** SUPPLIED INFORMATION follows **
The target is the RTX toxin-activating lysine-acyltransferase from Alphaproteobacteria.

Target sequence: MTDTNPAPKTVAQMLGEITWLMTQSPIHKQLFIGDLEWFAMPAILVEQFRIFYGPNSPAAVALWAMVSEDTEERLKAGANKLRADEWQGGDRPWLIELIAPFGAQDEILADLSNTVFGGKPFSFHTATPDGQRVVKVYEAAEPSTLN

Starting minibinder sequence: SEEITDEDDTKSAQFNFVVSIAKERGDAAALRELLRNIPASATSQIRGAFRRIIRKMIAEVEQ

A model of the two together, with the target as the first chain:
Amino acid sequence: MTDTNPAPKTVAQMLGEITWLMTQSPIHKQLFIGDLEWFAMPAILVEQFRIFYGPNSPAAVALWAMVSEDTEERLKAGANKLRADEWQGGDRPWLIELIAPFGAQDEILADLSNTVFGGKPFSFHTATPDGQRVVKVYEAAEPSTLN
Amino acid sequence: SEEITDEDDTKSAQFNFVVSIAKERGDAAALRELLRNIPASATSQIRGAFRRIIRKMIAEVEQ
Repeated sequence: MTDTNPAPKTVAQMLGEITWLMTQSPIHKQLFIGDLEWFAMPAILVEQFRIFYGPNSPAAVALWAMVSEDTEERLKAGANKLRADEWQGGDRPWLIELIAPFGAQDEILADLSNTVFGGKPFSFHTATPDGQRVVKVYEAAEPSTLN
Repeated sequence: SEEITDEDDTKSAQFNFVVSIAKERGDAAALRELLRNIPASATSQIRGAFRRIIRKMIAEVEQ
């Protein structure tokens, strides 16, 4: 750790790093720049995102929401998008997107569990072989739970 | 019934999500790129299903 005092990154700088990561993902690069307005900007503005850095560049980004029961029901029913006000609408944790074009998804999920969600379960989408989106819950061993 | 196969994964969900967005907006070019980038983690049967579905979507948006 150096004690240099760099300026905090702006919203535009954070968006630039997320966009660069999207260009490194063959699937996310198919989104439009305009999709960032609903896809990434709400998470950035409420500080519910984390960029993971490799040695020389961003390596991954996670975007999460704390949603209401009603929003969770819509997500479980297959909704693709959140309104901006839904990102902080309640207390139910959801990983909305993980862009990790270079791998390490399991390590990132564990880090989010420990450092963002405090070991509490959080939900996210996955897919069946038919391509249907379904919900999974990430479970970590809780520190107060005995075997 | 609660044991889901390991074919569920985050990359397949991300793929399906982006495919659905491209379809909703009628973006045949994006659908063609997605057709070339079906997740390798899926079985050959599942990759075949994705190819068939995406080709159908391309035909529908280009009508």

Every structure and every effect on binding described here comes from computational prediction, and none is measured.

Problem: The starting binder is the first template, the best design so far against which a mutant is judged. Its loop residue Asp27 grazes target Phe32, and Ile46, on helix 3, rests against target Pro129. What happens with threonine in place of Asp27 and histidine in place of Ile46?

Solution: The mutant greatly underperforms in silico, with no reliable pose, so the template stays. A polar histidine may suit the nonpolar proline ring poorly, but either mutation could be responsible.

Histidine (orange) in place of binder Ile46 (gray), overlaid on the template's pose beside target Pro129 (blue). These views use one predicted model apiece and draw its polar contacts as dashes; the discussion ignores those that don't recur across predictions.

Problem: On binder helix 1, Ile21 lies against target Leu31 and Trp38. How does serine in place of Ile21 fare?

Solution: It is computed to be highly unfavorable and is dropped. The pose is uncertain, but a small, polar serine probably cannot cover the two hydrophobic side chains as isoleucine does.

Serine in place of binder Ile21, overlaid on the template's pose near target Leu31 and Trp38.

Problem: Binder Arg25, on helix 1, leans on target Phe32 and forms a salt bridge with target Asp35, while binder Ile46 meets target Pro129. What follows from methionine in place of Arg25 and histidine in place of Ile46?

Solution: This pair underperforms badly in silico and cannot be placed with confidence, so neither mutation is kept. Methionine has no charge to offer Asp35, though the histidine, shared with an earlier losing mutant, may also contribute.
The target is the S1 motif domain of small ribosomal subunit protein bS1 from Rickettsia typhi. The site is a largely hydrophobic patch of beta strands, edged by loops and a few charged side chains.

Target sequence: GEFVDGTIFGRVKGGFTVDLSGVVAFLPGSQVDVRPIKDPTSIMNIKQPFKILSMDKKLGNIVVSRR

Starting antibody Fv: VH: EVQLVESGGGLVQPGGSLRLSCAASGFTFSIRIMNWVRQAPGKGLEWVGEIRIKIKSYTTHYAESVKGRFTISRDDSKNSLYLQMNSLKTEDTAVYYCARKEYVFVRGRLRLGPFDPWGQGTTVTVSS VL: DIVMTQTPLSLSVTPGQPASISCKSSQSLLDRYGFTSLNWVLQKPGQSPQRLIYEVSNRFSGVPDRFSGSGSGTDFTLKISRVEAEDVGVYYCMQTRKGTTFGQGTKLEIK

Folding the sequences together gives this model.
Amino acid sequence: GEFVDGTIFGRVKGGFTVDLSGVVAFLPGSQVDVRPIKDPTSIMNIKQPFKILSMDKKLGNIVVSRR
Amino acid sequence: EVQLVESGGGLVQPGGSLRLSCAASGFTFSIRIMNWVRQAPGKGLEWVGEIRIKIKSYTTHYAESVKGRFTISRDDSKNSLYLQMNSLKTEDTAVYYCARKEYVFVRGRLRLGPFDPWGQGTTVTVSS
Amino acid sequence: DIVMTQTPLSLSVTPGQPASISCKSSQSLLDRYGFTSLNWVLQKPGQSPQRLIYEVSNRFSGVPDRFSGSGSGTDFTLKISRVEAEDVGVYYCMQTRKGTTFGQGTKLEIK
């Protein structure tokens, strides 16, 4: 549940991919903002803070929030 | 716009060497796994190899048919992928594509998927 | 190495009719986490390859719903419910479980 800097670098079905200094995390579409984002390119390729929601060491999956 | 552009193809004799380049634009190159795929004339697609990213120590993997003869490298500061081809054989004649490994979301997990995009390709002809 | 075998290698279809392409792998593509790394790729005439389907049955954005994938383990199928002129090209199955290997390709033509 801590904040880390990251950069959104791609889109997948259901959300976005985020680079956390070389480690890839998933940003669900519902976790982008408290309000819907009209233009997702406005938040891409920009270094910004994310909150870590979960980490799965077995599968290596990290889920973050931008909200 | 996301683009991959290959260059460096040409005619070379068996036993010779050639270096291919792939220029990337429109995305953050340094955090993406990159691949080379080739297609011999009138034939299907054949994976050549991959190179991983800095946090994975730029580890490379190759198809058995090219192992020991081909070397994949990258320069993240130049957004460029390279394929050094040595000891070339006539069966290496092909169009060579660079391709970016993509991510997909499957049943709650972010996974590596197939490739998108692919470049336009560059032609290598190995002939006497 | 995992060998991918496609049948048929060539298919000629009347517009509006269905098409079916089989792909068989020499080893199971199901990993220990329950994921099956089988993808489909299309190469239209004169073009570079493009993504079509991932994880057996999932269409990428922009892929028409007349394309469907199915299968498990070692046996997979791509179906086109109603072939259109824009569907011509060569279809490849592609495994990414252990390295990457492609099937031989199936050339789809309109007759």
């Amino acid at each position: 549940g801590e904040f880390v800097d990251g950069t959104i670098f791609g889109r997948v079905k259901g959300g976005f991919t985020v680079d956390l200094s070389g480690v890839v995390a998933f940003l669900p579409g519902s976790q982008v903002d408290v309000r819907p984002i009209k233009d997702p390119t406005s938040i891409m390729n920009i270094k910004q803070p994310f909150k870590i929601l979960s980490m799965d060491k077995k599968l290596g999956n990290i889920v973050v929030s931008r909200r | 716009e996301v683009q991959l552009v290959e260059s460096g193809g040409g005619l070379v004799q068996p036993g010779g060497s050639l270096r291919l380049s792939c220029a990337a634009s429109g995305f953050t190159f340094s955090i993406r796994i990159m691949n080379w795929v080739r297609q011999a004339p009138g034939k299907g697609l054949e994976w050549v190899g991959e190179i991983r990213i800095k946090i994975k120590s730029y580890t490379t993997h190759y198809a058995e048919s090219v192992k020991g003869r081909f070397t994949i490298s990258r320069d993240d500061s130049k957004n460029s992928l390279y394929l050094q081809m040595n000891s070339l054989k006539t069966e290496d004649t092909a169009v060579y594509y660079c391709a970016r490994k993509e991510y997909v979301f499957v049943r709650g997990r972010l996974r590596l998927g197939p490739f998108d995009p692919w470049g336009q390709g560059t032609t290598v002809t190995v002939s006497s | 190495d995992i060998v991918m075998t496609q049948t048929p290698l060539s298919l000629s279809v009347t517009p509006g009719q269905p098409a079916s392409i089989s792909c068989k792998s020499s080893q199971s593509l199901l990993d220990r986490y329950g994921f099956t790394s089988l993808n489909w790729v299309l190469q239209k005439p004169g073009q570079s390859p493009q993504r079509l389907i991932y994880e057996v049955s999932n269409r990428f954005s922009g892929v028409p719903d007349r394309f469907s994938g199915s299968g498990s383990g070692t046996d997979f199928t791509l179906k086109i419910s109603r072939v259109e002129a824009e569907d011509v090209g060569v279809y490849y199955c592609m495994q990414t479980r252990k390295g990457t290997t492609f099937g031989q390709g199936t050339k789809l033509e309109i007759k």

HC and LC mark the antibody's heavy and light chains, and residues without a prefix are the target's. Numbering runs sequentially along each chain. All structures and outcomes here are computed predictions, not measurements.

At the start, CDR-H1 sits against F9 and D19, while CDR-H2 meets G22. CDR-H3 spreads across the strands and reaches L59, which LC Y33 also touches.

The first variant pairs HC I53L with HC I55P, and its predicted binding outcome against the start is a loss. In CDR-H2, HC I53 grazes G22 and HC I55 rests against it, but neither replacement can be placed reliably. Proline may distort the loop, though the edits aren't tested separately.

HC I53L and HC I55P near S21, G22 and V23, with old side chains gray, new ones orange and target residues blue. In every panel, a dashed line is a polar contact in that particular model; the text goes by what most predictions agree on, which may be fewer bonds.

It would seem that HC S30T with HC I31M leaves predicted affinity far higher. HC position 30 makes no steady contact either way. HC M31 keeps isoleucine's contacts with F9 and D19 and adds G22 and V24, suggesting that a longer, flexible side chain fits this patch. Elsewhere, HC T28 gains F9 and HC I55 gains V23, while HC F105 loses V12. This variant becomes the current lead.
** End of SUPPLIED INFORMATION **
**BRIEF:**
Which lines in the entries above contain "orange"? Pull each of them out.

**SOLUTION:**
Histidine (orange) in place of binder Ile46 (gray), overlaid on the template's pose beside target Pro129 (blue). These views use one predicted model apiece and draw its polar contacts as dashes; the discussion ignores those that don't recur across predictions.
HC I53L and HC I55P near S21, G22 and V23, with old side chains gray, new ones orange and target residues blue. In every panel, a dashed line is a polar contact in that particular model; the text goes by what most predictions agree on, which may be fewer bonds.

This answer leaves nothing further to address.